Que cherche-t-il à dire ?
Sous son vernis horrifique, Ça veut parler du passage de l’enfance à l’âge adulte, de la perte de l’innocence et de la manière dont les sociétés fabriquent leurs monstres en refoulant leurs fautes. Mais le film, avec Pennywise, a surtout comme ambition de divertir.
Par quels moyens ?
Si l’on compare à l’œuvre source, le film opère des coupes et condense. Cela crée des gains et des pertes. On gagne une intensité visuelle, une économie de monstration, mais on perd les strates sociales et historiques du roman. Muschietti fait le choix de l’expérience sensorielle et émotionnelle immédiate plutôt que de la vaste fresque chronologique.

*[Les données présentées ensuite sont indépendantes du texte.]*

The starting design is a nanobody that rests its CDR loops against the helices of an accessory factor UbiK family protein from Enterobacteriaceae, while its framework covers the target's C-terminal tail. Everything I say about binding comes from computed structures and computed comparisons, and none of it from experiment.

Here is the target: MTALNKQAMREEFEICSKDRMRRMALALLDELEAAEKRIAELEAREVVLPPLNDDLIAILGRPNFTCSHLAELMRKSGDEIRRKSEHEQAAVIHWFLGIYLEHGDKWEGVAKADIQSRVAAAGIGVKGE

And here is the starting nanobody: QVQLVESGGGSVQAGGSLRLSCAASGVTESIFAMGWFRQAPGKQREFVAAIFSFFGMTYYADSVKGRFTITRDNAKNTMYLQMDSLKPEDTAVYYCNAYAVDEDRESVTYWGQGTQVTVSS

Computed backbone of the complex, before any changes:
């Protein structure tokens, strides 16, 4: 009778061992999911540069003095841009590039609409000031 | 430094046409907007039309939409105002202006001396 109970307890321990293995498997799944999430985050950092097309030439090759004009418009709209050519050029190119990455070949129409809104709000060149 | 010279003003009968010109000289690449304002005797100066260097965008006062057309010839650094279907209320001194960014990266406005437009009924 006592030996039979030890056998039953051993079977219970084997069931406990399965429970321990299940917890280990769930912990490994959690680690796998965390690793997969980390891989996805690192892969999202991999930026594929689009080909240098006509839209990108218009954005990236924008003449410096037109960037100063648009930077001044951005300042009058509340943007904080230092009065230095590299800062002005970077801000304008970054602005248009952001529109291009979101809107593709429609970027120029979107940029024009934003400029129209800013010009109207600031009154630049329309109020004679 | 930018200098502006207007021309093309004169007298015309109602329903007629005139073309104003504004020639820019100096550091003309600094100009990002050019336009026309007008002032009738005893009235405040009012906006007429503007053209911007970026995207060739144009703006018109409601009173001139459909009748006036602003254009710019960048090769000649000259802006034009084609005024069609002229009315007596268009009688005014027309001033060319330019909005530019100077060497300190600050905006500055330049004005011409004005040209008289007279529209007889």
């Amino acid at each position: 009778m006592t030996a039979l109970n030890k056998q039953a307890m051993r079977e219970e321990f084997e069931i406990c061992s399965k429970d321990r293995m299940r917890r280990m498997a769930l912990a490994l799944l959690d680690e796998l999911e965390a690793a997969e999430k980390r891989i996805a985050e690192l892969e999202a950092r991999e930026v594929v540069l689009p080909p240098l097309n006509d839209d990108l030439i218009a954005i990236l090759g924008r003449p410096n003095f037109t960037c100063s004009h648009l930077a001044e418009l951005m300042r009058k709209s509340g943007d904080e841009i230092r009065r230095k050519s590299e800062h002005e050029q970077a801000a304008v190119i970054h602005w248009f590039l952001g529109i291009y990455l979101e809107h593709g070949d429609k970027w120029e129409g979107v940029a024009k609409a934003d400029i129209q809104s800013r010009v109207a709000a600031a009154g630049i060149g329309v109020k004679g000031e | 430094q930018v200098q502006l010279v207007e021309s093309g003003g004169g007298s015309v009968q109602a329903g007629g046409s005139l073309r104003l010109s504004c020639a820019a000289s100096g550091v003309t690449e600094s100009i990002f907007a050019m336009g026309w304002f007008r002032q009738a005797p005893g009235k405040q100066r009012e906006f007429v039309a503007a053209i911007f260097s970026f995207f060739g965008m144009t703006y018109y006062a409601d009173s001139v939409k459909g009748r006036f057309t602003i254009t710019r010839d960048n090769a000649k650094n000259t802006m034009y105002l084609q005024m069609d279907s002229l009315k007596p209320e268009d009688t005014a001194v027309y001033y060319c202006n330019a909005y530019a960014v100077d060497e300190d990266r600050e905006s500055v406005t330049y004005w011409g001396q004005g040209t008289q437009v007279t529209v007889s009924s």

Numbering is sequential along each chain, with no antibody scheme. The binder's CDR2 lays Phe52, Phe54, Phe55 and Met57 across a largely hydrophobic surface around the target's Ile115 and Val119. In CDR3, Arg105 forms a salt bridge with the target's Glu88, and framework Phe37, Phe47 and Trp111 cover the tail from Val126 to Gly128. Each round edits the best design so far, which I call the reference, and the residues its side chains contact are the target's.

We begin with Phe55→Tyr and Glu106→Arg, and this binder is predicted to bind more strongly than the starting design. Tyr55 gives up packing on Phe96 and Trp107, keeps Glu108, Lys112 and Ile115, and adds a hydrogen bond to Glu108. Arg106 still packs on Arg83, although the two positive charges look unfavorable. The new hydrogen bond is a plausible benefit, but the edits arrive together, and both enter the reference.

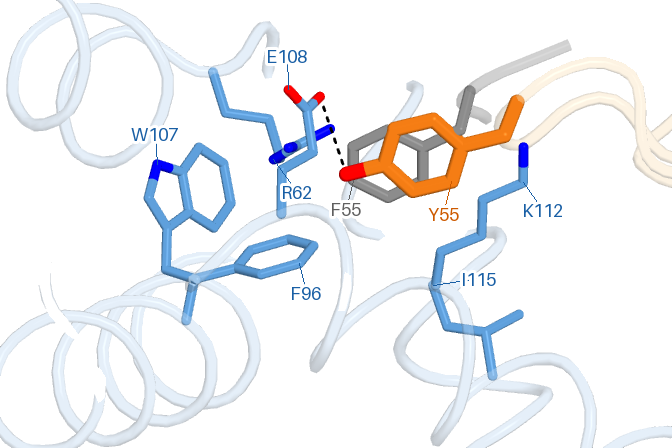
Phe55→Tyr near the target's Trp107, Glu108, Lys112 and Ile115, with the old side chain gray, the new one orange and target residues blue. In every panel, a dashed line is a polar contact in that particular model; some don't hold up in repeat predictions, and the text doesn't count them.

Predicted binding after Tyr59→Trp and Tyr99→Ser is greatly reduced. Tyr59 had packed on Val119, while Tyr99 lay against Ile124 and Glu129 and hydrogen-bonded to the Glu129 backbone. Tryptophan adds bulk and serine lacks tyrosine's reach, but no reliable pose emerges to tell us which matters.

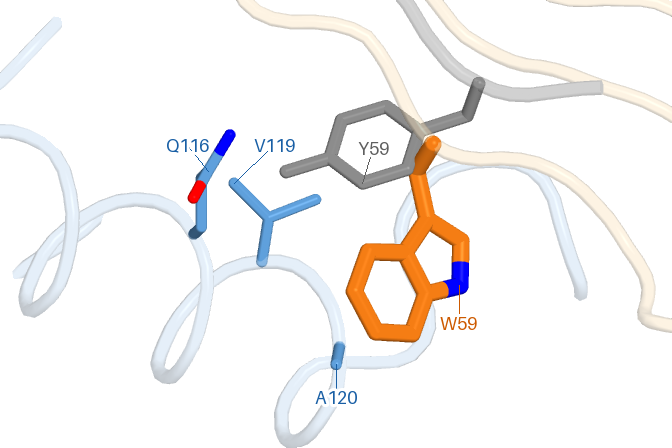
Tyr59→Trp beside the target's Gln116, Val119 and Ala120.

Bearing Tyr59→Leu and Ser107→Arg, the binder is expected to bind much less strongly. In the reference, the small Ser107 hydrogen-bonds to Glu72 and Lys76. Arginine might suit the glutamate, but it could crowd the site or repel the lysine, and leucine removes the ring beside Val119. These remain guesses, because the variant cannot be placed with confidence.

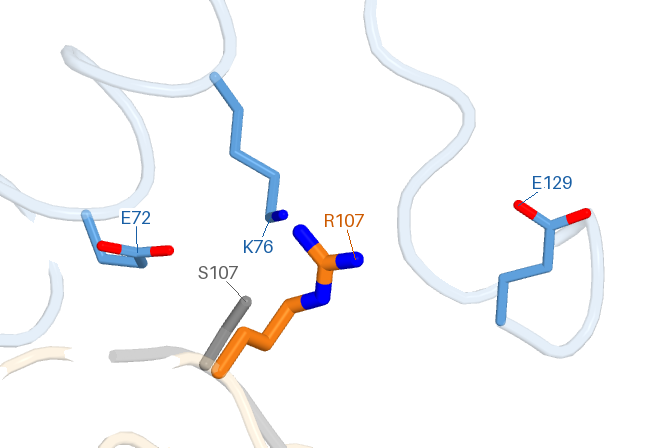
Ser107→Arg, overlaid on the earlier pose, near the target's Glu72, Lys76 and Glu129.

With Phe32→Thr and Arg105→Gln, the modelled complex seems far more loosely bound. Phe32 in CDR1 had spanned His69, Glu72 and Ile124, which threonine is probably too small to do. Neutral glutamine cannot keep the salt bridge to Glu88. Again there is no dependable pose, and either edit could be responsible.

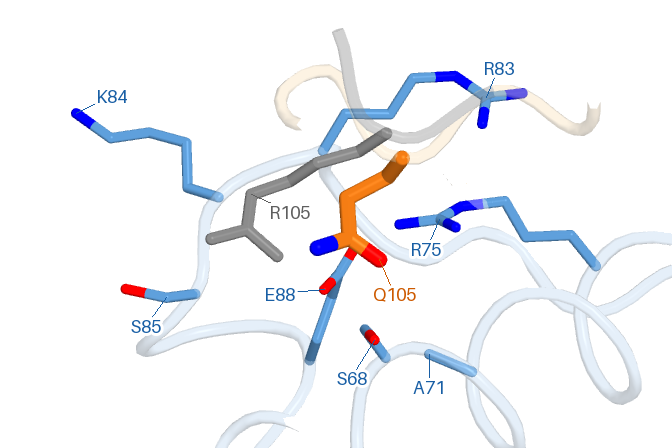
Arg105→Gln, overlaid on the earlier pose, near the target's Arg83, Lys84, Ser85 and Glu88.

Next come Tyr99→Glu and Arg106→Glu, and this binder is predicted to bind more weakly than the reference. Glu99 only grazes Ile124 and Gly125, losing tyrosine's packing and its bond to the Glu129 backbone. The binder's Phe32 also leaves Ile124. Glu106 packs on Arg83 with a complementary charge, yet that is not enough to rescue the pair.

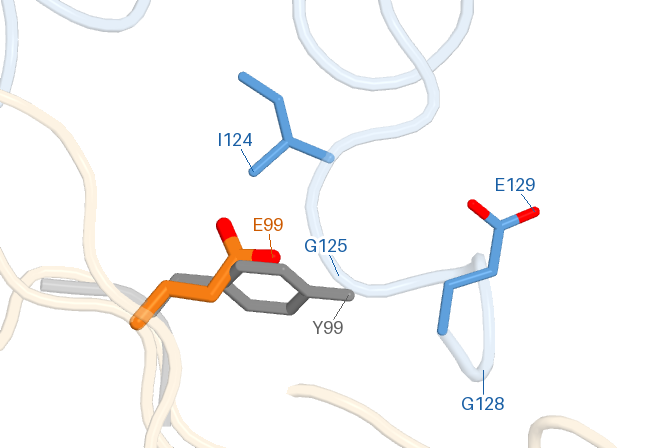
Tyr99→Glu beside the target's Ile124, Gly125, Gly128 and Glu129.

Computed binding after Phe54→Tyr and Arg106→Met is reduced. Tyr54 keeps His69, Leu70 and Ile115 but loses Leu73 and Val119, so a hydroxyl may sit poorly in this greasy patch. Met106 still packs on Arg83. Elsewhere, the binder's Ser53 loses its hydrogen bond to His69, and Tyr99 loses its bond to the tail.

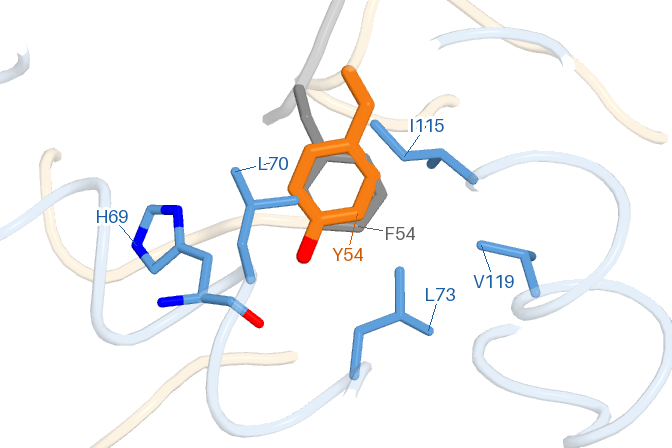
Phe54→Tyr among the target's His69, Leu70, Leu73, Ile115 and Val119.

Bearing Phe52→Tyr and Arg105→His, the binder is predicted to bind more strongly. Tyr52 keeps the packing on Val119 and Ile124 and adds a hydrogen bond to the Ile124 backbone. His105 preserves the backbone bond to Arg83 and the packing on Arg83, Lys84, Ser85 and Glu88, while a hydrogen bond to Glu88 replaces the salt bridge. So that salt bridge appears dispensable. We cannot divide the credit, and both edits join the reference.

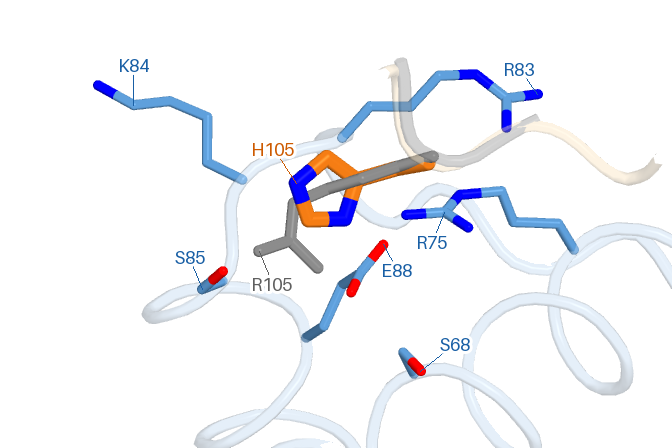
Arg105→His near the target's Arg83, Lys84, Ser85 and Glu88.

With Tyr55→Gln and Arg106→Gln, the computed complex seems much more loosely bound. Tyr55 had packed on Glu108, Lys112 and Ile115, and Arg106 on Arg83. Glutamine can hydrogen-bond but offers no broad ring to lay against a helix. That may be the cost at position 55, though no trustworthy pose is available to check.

C’est une orientation qui a des vertus, et qui explique aussi pourquoi certains aspects de la psychologie des personnages sont peu explorés.
Le film rend Derry vivant par des détails récurrents: la pluie qui lave sans purifier, les adultes qui regardent mais ne voient pas, la domesticité routinière qui camoufle le mal. Cette matérialité poisseuse crée une atmosphère crédible mais manque de profondeur symbolique : on comprend l’idée, elle n’évolue jamais.
Pennywise agit comme une métaphore grossie de la peur individuelle. Il s’adapte, se travestit, s’immisce. Pourtant, Muschietti le réduit souvent à un effet de mise en scène plutôt qu’à une idée incarnée. Là où King faisait du clown un symbole de la mémoire corrompue de Derry, le film se contente d’un épouvantail numérique, spectaculaire mais creux.
Les enfants du Club des Ratés fonctionnent bien sur le papier : des marginaux réunis par la peur, inventant une famille de substitution. Mais leur union, censée porter la force politique du récit, reste schématique. L’écriture les définit par traits rapides, les dialogues flirtent avec le cliché, et la mise en scène peine à trouver l’intimité qui rendrait leurs liens crédibles.
Les apparitions de Pennywise obéissent à un schéma répétitif : isolement, jump scare, retour au groupe. L’effet finit par s’émousser. Le rituel de la peur, censé structurer la narration, devient mécanique. Le film cède à une logique d’attraction plutôt que de tension : chaque séquence veut être le climax, au détriment du rythme organique du récit.
Visuellement, Ça exploite le sang, la boue, la blessure mais Muschietti ne creuse pas cette matière : la chair est décorative, le sang devient motif de production. L’horreur physique, pourtant promesse du genre, n’est jamais accompagnée d’un trouble moral. On sursaute seulement.
Où me situer ?
Je regarde Ça avec une frustration constante. Le film possède tous les éléments d’un grand récit, mais ne sait pas les articuler. Je relève la sincérité de certaines scènes d’amitié, la puissance conceptuelle du mythe de Pennywise. Mais je peine à croire à ce monde : tout y semble surligné, calibré, privé d’accident. Muschietti filme les émotions comme des effets spéciaux. Son cinéma manque d’impureté, de désordre, de cette respiration qui ferait exister les enfants autrement que comme fonction narrative.
Quelle lecture en tirer ?
Ça, chapitre 1 illustre à la fois la vitalité et les limites du cinéma d’horreur contemporain. Vitalité, parce qu’il comprend l’importance de la communauté, de la mémoire, de la parole. Limites, parce qu’il réduit ces idées à un langage visuel trop policé.